■ **Exercise directions**:
Pictures excluded, reproduce exactly the lines below from the one with "Modeller: No, the" through the one with "Researcher: Does a variant", both included.
==== Recorded information
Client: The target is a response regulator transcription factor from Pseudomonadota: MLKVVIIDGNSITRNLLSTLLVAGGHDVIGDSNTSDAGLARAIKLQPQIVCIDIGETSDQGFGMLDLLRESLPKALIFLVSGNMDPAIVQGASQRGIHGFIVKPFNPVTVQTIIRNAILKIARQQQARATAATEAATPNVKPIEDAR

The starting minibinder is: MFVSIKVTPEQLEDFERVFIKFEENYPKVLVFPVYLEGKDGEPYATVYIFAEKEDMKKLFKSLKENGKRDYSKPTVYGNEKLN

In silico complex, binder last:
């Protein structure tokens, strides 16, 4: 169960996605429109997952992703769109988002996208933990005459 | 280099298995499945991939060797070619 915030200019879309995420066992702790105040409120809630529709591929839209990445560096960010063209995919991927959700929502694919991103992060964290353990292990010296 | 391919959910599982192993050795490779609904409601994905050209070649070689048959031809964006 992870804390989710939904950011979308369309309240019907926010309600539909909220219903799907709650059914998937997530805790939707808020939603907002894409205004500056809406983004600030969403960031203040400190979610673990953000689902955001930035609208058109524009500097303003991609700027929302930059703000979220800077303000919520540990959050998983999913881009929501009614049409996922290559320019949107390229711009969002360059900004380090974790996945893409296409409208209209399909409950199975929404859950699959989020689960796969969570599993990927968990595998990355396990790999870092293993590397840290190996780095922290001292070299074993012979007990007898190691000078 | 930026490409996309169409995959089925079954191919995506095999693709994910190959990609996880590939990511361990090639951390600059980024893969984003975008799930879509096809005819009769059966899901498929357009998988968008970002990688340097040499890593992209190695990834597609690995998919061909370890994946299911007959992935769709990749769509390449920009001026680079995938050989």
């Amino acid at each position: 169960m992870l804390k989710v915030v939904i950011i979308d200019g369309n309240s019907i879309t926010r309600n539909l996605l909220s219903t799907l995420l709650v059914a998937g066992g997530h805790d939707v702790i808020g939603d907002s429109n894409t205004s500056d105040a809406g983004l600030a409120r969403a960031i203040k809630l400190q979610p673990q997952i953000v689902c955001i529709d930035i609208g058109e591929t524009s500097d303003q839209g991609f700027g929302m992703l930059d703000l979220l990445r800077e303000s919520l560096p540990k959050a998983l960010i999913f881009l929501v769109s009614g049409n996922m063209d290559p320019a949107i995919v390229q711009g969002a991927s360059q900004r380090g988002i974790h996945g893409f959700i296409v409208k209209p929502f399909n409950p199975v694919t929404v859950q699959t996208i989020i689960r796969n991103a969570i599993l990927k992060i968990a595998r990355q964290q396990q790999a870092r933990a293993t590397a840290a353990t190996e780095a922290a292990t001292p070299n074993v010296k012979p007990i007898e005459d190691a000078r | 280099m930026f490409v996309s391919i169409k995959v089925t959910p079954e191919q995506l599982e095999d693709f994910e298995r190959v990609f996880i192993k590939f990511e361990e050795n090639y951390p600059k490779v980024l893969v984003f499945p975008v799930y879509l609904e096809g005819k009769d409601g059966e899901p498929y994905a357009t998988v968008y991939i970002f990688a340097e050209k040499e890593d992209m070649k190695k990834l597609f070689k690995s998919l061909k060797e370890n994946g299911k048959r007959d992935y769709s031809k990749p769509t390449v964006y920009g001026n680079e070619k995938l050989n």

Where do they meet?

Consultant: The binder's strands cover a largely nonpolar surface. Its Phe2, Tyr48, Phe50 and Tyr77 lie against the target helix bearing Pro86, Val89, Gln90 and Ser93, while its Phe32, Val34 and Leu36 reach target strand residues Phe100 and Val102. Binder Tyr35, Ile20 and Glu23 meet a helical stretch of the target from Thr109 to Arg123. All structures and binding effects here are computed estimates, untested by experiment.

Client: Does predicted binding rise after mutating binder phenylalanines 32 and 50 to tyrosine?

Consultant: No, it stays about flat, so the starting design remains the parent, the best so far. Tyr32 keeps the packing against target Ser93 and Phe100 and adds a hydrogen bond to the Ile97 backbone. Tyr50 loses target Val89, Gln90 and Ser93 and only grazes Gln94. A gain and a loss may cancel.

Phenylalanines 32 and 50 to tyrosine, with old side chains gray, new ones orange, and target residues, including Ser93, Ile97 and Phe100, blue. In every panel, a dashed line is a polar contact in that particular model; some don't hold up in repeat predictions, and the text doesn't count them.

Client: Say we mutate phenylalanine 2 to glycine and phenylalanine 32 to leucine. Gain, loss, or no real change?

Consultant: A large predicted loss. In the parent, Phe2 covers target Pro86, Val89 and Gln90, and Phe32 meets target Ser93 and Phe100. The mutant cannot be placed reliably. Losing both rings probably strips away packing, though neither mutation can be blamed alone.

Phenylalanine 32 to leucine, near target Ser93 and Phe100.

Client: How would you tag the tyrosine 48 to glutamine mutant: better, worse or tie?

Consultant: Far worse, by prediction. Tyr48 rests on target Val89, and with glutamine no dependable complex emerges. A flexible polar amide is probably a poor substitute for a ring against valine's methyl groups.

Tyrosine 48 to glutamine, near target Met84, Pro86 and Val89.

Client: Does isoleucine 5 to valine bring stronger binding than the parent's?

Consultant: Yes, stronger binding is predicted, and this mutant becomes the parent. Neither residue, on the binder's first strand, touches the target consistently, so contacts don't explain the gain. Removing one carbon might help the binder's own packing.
========
==== Recorded information
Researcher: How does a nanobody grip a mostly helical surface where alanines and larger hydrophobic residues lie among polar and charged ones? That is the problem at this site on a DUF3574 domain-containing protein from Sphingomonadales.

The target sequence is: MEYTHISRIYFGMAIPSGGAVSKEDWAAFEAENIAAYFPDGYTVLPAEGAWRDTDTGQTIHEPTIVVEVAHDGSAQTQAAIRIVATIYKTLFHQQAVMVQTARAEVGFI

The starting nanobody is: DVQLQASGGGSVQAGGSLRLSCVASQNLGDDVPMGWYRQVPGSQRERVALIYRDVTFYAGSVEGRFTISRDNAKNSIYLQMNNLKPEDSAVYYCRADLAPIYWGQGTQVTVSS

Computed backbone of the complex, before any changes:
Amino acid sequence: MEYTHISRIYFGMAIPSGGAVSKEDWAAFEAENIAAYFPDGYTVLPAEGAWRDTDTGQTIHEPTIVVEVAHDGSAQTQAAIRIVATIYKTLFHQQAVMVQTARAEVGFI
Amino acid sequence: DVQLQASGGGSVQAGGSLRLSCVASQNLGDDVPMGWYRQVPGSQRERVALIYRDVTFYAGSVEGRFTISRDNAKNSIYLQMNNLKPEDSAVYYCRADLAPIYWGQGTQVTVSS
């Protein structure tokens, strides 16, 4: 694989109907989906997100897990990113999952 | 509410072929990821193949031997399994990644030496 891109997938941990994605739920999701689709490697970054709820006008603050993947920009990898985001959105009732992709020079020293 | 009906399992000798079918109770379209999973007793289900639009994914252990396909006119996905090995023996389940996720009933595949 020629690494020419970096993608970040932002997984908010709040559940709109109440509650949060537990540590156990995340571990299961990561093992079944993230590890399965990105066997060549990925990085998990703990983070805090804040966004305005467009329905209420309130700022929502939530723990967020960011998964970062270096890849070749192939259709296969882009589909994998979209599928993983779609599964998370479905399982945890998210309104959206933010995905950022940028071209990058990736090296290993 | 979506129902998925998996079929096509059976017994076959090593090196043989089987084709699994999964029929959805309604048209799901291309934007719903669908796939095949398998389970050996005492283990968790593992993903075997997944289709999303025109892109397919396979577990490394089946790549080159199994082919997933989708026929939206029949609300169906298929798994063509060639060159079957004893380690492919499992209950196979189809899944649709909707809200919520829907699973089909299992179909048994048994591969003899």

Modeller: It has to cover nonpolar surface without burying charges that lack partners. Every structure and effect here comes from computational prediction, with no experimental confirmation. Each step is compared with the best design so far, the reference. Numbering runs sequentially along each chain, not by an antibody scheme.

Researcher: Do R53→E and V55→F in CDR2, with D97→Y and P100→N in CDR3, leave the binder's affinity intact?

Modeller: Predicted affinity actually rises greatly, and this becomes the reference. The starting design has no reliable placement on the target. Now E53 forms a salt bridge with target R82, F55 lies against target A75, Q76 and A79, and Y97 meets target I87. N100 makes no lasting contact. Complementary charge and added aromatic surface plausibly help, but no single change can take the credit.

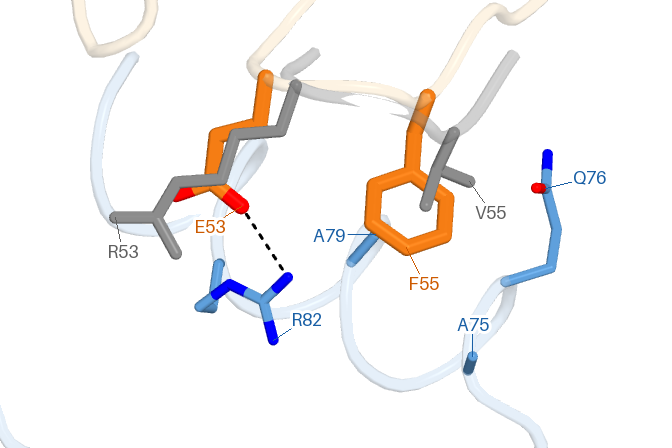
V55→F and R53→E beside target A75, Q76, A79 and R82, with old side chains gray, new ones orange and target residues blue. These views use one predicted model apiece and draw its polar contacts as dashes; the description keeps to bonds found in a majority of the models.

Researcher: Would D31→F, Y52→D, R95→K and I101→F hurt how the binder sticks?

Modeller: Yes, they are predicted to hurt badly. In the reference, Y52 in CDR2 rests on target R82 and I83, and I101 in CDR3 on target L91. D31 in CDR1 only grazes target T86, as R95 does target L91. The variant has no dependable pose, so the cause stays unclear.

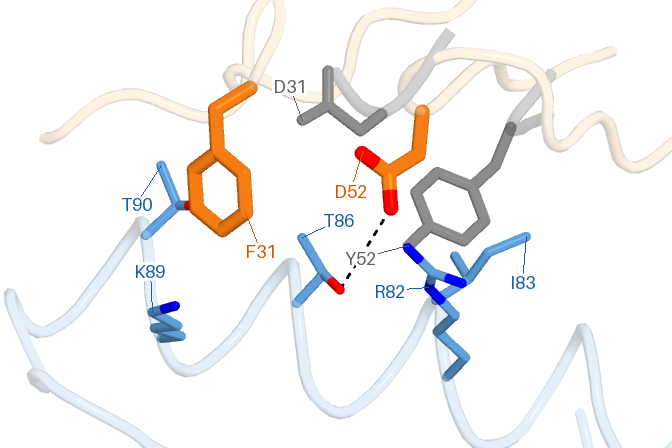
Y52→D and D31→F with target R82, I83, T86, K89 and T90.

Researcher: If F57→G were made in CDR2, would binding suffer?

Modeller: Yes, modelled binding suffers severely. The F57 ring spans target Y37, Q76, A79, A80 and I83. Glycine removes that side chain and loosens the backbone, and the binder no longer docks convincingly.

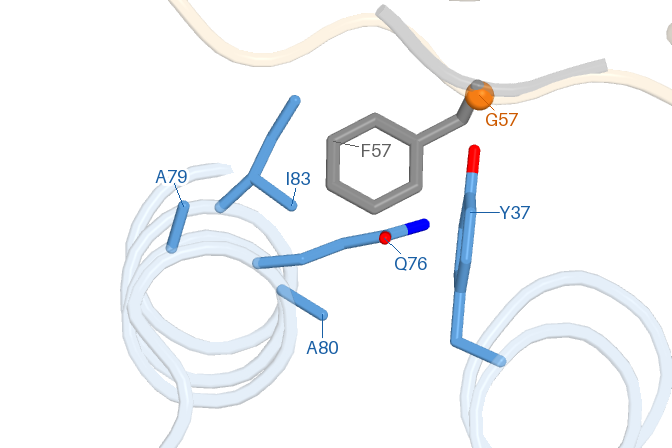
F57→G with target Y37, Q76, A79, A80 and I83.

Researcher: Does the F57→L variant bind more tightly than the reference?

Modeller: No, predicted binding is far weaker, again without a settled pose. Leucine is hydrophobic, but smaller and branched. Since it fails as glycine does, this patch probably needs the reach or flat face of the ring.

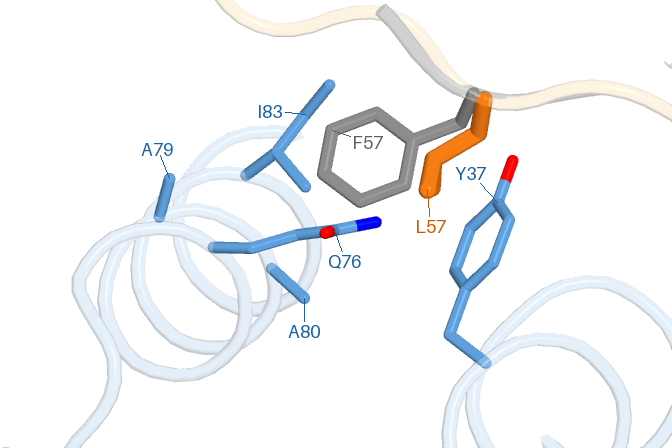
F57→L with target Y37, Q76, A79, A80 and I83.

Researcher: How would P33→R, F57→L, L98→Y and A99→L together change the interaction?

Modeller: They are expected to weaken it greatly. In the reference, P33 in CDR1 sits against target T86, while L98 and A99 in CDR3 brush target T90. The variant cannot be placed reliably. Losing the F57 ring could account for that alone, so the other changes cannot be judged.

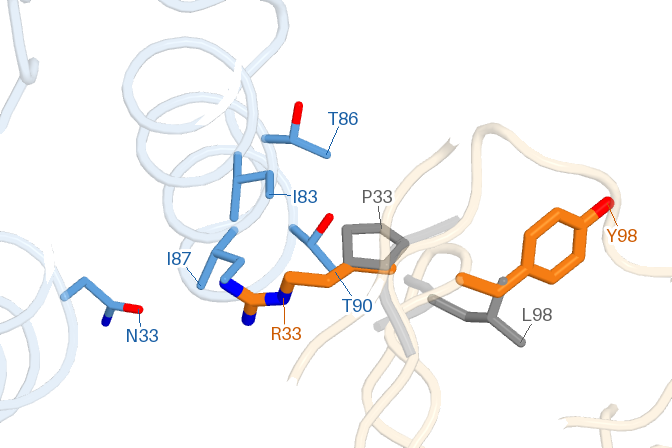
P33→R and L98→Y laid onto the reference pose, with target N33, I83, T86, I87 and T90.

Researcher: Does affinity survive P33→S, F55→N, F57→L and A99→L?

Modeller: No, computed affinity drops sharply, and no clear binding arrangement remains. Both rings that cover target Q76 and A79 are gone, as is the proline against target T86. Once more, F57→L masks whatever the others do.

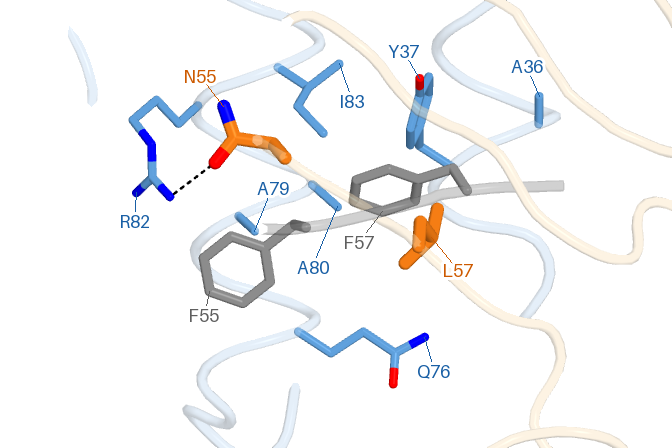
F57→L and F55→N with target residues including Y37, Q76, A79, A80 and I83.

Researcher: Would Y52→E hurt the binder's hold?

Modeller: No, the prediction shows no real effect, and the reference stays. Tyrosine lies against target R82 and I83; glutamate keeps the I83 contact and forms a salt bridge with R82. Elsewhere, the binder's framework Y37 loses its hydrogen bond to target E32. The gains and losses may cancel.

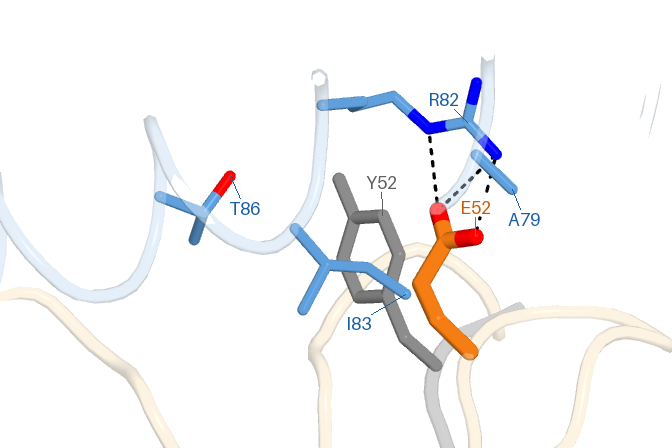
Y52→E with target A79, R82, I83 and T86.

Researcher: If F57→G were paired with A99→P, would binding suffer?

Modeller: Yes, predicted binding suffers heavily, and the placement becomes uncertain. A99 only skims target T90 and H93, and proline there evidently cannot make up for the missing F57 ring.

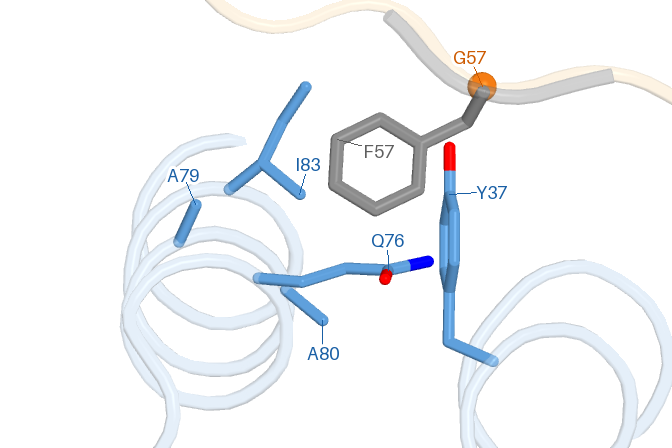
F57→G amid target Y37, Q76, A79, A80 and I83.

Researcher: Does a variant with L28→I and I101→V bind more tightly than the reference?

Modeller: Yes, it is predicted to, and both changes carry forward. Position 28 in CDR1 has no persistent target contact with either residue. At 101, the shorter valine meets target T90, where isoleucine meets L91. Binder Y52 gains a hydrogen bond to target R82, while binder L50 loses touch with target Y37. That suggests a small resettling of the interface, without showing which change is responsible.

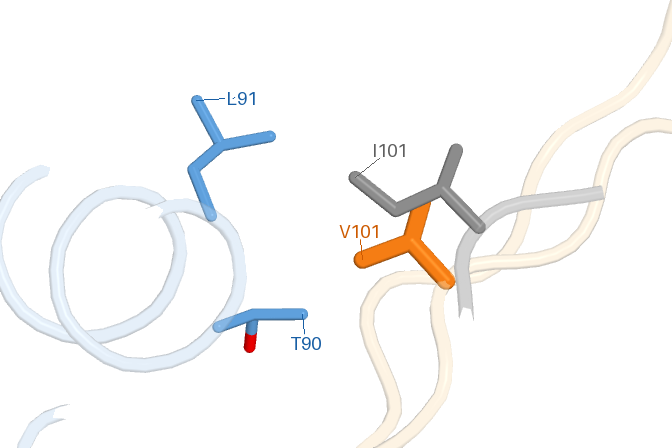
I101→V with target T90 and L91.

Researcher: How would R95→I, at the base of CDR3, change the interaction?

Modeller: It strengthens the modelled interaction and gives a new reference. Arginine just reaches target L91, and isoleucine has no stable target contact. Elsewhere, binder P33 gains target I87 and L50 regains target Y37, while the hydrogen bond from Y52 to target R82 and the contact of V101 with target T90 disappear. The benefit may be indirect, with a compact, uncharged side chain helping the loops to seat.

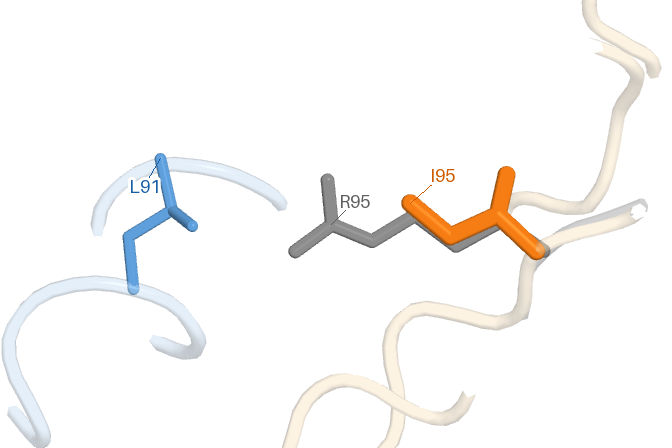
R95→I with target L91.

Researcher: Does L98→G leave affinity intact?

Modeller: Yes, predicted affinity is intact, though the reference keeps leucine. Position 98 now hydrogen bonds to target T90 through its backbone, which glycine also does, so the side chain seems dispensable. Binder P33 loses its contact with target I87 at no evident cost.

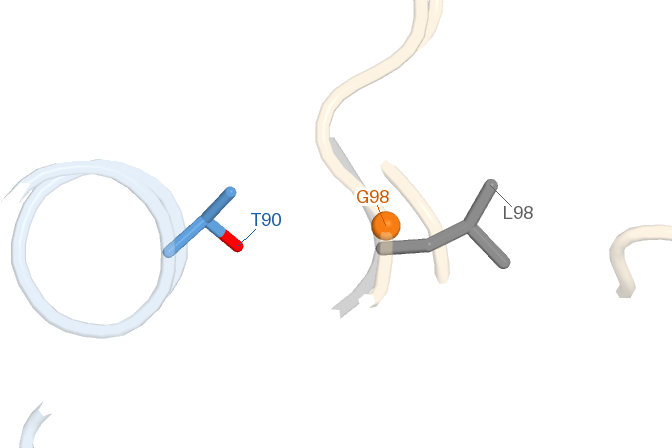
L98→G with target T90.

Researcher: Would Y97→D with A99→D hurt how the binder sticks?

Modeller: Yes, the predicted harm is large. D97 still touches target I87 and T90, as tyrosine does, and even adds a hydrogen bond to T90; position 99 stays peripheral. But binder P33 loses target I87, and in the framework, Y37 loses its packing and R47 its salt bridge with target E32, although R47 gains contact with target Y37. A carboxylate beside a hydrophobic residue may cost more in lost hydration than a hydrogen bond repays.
========
■ **Solution**:
Modeller: No, the prediction shows no real effect, and the reference stays. Tyrosine lies against target R82 and I83; glutamate keeps the I83 contact and forms a salt bridge with R82. Elsewhere, the binder's framework Y37 loses its hydrogen bond to target E32. The gains and losses may cancel.

Y52→E with target A79, R82, I83 and T86.

Researcher: If F57→G were paired with A99→P, would binding suffer?

Modeller: Yes, predicted binding suffers heavily, and the placement becomes uncertain. A99 only skims target T90 and H93, and proline there evidently cannot make up for the missing F57 ring.

F57→G amid target Y37, Q76, A79, A80 and I83.

Researcher: Does a variant with L28→I and I101→V bind more tightly than the reference?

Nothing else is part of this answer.